#### What you have to do:
Among the lines below, the one containing "Arg48→Gln among target" opens the range and the one containing "Binder Leu12, in" closes it. Print that range exactly, without the pictures.
[[ Extracted entries open ]]
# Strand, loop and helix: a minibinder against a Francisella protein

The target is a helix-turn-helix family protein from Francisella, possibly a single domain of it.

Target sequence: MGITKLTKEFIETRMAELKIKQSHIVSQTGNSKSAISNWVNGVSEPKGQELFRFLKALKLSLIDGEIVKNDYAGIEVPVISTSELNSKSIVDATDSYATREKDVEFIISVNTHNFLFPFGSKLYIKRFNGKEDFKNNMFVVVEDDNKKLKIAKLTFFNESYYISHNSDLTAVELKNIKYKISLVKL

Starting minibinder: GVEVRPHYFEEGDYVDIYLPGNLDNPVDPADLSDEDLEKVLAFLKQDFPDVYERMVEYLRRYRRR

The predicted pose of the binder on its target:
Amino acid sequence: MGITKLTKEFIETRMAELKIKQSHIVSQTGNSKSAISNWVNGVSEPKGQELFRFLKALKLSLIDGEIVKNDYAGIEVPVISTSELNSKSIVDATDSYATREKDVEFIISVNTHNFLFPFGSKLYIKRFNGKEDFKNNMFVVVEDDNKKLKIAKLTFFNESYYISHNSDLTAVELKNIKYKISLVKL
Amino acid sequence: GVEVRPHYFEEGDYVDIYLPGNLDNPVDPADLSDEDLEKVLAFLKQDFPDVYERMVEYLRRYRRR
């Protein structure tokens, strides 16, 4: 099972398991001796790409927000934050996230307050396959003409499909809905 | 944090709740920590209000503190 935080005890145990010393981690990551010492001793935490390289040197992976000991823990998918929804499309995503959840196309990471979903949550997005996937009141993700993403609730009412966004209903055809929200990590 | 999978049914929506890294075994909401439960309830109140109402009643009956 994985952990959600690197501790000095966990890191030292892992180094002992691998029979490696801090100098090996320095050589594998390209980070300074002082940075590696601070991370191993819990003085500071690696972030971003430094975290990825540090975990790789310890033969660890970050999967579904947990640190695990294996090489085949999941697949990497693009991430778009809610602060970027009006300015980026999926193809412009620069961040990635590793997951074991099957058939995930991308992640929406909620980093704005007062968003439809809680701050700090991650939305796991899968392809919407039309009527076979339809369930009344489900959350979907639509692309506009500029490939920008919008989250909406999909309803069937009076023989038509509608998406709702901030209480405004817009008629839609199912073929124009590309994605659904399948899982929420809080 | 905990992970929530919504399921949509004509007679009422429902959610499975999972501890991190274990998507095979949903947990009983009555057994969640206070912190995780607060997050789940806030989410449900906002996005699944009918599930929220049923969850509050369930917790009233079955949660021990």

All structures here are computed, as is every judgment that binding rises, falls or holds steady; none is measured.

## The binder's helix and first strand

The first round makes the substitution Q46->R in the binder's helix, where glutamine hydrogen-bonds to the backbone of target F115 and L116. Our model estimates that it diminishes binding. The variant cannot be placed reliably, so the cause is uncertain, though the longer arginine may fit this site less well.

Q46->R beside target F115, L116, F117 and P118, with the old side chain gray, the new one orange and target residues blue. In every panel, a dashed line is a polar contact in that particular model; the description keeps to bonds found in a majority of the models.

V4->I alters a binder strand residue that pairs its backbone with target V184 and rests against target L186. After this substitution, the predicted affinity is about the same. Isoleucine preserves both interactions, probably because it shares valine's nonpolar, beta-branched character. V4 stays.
[[ Extracted entries closed ]]
[[ Extracted entries open ]]
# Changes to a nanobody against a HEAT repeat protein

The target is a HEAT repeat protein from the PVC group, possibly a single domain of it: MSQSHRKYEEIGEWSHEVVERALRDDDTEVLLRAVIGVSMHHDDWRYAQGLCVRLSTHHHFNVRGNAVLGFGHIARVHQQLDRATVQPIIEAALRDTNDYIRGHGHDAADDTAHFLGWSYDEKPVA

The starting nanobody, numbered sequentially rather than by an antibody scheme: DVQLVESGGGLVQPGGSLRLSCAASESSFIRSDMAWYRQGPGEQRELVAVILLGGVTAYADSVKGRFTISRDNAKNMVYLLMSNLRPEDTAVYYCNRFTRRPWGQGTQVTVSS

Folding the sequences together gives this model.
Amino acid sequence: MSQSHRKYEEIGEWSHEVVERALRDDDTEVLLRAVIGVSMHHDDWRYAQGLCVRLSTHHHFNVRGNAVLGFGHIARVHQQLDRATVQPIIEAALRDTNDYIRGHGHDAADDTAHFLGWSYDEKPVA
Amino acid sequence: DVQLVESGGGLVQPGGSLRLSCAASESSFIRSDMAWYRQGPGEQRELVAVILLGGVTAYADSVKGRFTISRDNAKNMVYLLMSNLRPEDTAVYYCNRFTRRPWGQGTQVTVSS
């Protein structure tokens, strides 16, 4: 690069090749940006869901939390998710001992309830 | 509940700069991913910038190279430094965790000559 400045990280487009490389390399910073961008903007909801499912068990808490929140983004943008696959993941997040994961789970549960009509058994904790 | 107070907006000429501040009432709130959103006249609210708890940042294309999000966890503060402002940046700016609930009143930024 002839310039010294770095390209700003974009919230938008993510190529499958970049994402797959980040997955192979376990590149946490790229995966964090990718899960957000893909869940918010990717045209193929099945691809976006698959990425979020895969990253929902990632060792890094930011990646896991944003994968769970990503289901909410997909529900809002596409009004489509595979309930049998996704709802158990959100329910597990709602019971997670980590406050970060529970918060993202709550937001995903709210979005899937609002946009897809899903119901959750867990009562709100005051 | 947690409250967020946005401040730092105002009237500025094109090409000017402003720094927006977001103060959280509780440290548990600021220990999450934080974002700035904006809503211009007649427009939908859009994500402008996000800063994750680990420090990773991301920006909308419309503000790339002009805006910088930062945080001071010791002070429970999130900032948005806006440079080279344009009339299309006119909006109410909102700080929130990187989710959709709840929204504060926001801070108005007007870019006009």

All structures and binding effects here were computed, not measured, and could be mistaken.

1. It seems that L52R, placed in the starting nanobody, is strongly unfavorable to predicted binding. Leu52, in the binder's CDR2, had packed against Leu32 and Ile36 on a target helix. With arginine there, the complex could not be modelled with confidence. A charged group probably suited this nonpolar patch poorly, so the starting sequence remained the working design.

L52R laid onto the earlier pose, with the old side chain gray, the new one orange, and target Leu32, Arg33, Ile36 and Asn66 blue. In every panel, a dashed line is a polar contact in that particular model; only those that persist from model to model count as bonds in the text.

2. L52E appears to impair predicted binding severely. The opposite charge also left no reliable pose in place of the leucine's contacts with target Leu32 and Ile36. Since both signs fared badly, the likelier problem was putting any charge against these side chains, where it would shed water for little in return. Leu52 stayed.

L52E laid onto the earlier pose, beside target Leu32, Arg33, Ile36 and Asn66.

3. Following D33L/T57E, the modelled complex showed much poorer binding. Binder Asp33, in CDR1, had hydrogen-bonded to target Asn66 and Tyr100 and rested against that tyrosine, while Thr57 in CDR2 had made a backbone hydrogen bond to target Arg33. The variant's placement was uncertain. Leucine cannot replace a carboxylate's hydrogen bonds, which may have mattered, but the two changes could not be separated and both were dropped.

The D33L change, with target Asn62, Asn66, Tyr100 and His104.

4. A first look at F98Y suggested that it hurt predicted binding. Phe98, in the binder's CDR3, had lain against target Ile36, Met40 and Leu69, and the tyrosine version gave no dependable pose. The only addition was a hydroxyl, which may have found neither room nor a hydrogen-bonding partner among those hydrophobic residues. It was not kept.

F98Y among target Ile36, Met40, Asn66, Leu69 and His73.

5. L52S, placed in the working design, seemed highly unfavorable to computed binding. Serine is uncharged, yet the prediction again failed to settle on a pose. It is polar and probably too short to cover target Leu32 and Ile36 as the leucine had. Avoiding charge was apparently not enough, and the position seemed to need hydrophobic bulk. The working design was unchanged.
[[ Extracted entries closed ]]
[[ Extracted entries open ]]
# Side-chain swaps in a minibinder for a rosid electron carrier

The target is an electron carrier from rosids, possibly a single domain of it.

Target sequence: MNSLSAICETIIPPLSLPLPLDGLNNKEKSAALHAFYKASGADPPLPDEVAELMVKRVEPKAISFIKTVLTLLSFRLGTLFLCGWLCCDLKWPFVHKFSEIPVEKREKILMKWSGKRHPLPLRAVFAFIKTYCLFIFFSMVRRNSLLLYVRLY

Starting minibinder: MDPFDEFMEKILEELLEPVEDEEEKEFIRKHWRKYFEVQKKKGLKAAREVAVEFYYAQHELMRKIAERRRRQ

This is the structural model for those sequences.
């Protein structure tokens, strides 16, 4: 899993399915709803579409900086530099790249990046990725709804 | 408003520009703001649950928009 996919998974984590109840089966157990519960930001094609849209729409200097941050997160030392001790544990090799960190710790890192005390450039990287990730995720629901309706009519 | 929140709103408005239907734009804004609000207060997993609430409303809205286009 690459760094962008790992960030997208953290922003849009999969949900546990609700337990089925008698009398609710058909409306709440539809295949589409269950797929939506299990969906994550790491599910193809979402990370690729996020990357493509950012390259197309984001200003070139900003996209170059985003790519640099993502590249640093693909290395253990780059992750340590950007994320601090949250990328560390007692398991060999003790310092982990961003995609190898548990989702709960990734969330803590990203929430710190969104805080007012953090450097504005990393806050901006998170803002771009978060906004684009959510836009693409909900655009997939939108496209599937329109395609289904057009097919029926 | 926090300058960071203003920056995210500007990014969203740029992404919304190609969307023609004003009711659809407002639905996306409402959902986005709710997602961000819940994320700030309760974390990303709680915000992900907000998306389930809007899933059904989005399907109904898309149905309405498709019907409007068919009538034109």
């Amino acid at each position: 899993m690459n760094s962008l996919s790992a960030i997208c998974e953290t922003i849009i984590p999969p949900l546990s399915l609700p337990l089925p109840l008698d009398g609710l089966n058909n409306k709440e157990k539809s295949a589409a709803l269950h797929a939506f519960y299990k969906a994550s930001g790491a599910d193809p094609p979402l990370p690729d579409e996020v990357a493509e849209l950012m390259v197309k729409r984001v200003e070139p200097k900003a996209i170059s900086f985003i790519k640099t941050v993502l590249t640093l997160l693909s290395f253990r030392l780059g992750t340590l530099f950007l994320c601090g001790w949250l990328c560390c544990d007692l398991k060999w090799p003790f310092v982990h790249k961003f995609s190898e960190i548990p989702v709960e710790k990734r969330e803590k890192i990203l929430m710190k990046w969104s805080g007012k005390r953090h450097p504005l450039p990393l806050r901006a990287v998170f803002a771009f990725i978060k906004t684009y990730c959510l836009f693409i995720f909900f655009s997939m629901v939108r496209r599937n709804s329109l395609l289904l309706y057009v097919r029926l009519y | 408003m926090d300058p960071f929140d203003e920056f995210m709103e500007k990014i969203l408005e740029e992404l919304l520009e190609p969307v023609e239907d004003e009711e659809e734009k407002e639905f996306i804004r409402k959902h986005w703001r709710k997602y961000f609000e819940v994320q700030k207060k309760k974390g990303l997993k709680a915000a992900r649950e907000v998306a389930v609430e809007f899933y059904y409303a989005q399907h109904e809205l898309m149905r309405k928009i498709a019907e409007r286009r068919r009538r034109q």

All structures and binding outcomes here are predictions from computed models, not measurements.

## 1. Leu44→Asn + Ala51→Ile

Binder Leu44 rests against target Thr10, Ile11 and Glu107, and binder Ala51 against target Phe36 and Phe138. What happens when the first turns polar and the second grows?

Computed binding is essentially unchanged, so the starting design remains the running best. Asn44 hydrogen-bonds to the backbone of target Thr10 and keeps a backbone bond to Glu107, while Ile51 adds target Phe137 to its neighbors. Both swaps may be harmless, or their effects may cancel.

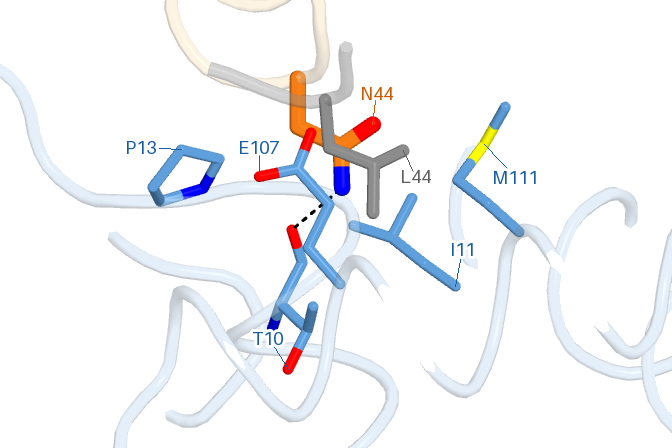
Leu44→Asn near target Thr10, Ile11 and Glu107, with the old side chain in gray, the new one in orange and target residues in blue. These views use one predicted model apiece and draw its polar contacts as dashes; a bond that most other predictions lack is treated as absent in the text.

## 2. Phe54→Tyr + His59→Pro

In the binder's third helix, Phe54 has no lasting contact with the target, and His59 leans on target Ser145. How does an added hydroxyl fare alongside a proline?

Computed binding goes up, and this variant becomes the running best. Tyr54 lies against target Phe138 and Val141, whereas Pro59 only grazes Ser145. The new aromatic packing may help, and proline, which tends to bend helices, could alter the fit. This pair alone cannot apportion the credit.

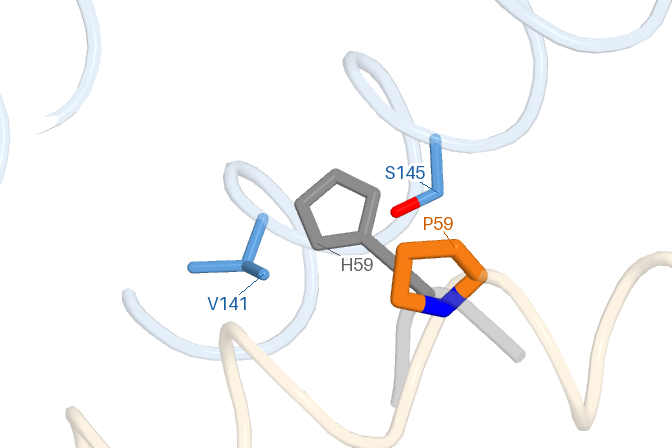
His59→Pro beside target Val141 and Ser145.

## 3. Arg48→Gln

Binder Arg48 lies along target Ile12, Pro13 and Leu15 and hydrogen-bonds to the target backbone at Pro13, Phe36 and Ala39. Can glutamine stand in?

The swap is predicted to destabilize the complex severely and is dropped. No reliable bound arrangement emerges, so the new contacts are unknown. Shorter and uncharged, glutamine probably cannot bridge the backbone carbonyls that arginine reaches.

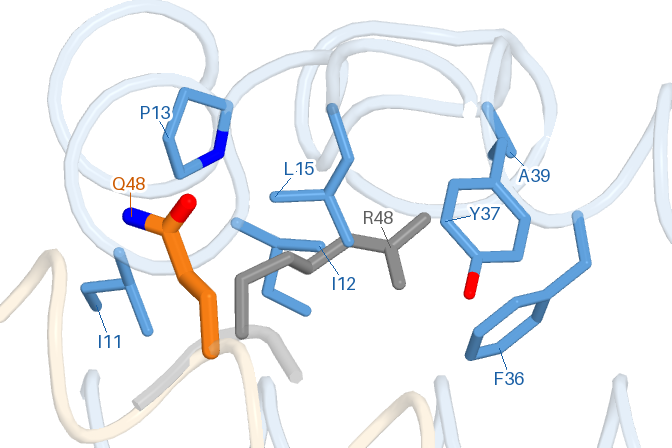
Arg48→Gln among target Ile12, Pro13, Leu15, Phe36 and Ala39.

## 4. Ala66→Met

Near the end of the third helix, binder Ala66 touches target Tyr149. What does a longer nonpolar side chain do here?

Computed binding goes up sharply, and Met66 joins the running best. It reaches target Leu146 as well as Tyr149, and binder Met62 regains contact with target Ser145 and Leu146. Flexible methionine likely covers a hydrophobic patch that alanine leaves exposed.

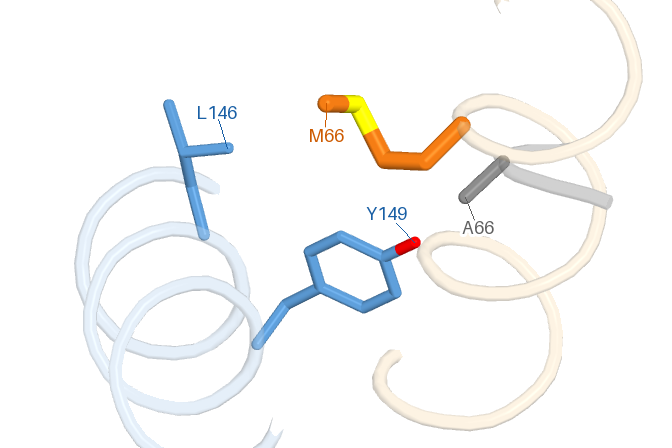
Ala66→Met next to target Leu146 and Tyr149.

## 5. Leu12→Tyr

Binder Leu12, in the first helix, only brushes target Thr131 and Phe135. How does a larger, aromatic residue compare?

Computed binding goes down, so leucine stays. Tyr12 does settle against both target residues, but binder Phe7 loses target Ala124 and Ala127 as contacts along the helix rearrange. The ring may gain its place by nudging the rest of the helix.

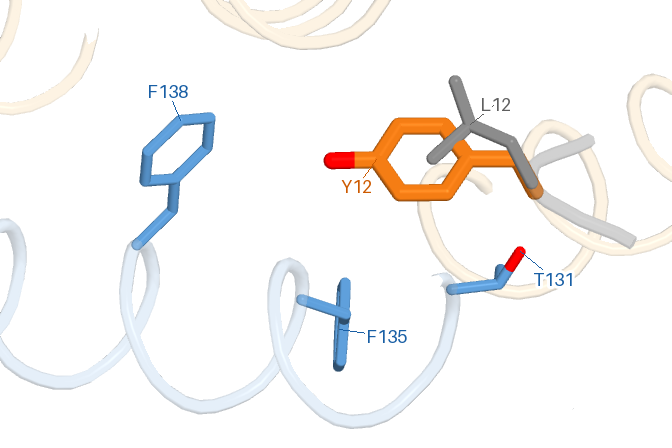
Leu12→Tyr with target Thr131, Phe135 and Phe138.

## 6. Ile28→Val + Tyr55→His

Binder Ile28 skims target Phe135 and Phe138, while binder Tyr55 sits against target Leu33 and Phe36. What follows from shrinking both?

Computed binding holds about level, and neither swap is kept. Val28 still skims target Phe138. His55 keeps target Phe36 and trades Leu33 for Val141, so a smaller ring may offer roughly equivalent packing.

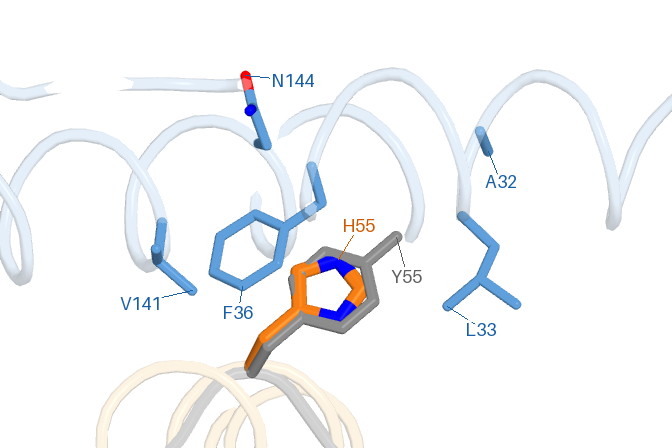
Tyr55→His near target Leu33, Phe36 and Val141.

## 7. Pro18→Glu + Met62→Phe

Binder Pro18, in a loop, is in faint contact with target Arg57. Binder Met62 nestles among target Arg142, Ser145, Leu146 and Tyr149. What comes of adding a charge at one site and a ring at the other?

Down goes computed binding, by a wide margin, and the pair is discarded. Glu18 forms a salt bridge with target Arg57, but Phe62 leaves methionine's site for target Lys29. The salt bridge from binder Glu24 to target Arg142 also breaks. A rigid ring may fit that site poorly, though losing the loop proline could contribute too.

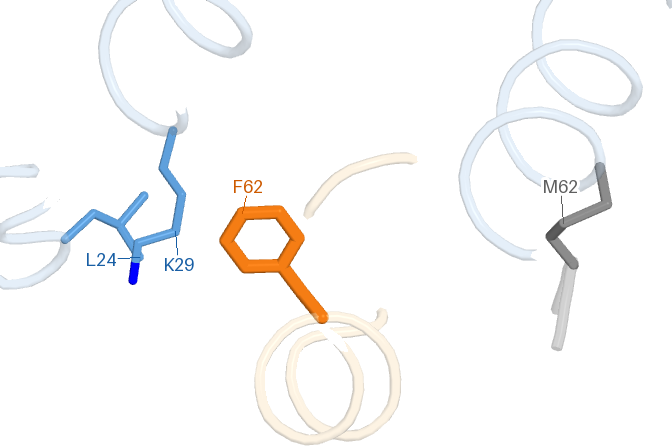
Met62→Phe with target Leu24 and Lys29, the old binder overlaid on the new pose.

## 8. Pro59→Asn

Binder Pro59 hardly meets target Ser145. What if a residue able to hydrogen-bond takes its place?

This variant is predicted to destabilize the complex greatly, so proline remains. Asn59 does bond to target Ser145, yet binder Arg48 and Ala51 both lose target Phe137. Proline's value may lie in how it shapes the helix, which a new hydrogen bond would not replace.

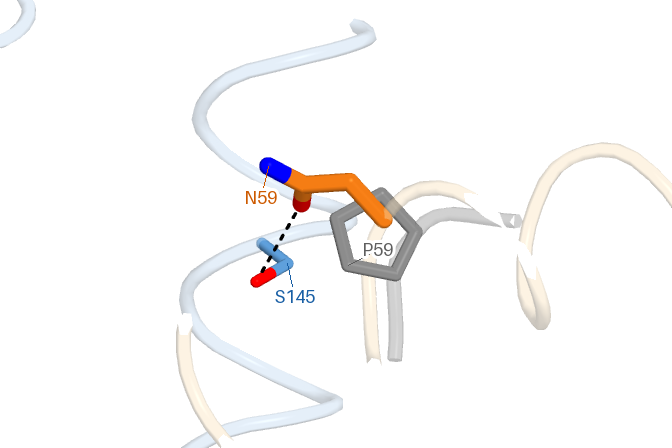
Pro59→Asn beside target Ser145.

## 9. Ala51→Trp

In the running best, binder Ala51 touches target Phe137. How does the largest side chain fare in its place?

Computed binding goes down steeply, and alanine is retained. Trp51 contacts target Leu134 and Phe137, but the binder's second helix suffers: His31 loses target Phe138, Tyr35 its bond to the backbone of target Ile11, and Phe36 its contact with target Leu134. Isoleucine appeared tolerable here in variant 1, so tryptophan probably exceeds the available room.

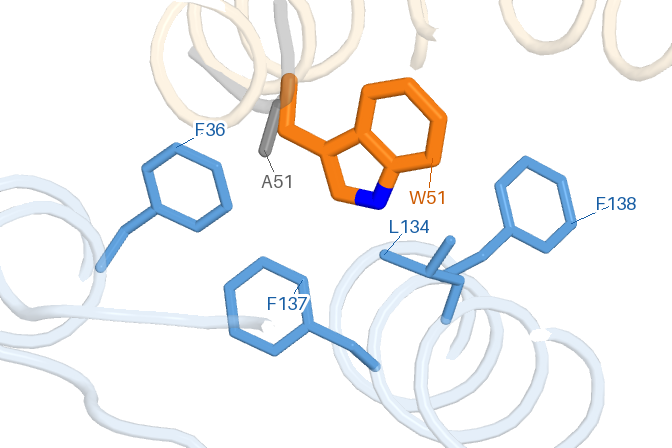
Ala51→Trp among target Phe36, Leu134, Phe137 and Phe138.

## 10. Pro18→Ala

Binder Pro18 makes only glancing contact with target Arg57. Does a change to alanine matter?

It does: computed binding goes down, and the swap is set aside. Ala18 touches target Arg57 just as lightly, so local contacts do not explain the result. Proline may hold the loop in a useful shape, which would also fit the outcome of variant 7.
[[ Extracted entries closed ]]
#### Reply:
Arg48→Gln among target Ile12, Pro13, Leu15, Phe36 and Ala39.

## 4. Ala66→Met

Near the end of the third helix, binder Ala66 touches target Tyr149. What does a longer nonpolar side chain do here?

Computed binding goes up sharply, and Met66 joins the running best. It reaches target Leu146 as well as Tyr149, and binder Met62 regains contact with target Ser145 and Leu146. Flexible methionine likely covers a hydrophobic patch that alanine leaves exposed.

Ala66→Met next to target Leu146 and Tyr149.

## 5. Leu12→Tyr

Binder Leu12, in the first helix, only brushes target Thr131 and Phe135. How does a larger, aromatic residue compare?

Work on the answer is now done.